> **EXERCISE DIRECTIONS**
Among the lines below, copy exactly those from the one with "The starting binder" through the one with "In silico complex, binder", counting both ends.

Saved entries
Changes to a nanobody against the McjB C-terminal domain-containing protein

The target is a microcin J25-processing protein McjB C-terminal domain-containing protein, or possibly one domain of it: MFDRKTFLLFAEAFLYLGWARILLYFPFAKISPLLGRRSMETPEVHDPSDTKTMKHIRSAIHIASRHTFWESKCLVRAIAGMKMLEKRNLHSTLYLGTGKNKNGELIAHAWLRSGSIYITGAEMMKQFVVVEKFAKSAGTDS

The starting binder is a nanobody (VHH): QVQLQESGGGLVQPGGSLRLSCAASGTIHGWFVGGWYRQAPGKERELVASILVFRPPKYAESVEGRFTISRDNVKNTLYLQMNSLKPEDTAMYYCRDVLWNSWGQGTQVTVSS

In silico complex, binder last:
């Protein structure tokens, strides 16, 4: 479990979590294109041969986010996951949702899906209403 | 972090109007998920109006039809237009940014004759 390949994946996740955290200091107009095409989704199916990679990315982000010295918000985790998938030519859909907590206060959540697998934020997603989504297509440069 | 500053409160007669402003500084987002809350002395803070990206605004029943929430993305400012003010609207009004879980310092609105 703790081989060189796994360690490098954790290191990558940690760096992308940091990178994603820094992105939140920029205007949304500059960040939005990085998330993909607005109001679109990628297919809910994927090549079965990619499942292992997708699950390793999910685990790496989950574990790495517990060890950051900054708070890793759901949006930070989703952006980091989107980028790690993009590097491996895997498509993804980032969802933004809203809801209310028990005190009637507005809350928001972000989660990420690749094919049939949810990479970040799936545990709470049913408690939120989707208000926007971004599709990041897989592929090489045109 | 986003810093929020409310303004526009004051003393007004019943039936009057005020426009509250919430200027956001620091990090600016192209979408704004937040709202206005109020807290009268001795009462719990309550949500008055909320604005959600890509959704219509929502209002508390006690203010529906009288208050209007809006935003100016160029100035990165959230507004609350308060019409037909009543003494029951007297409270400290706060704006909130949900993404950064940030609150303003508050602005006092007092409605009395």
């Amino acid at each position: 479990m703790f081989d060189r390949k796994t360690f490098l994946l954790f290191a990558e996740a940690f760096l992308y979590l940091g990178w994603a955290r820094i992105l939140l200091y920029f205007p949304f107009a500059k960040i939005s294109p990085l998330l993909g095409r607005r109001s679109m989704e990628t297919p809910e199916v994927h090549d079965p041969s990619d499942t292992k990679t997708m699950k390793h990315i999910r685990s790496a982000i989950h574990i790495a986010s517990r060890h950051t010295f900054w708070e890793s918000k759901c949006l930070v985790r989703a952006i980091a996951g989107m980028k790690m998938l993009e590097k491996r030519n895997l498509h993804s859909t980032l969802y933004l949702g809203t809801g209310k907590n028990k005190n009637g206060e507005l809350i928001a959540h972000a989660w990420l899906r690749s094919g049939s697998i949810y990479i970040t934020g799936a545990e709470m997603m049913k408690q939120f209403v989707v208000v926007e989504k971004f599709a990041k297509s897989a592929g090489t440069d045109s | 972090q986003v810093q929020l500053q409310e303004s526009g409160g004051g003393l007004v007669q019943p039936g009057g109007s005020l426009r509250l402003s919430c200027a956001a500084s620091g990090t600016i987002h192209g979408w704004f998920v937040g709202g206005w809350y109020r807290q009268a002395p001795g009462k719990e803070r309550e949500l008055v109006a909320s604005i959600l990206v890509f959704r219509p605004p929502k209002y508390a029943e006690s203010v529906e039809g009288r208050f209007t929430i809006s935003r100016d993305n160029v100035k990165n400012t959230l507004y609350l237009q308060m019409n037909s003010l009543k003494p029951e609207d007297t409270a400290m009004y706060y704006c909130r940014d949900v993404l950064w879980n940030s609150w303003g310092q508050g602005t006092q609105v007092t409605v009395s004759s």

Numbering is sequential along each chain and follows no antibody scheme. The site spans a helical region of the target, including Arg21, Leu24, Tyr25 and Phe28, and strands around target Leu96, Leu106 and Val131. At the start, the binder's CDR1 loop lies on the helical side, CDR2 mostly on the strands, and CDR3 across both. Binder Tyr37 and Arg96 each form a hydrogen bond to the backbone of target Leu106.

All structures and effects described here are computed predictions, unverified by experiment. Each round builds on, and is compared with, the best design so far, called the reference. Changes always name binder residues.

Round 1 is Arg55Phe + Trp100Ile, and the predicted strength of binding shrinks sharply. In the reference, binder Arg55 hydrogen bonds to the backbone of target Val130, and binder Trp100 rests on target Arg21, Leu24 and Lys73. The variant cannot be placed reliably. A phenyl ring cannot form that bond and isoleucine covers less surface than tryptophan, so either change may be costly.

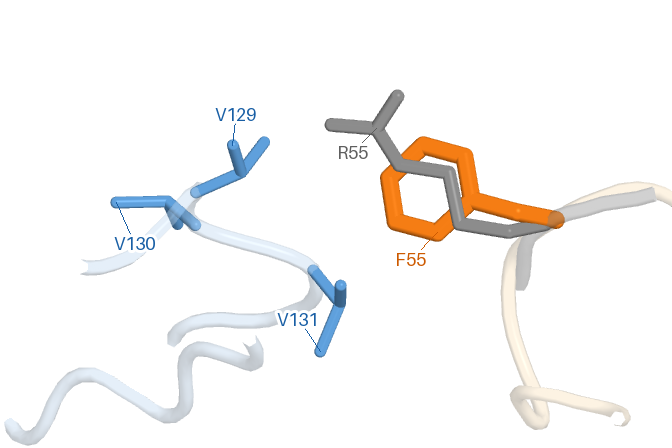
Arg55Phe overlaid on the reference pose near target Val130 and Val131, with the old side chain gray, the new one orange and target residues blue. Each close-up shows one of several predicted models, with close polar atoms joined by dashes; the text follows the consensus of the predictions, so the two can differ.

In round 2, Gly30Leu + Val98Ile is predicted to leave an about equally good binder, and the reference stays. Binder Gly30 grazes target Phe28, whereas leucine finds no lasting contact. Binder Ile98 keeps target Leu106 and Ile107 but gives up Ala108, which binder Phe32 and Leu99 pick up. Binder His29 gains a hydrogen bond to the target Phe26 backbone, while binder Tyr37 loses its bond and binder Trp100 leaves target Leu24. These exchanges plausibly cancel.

> **ANSWER SPACE**
The starting binder is a nanobody (VHH): QVQLQESGGGLVQPGGSLRLSCAASGTIHGWFVGGWYRQAPGKERELVASILVFRPPKYAESVEGRFTISRDNVKNTLYLQMNSLKPEDTAMYYCRDVLWNSWGQGTQVTVSS

In silico complex, binder last:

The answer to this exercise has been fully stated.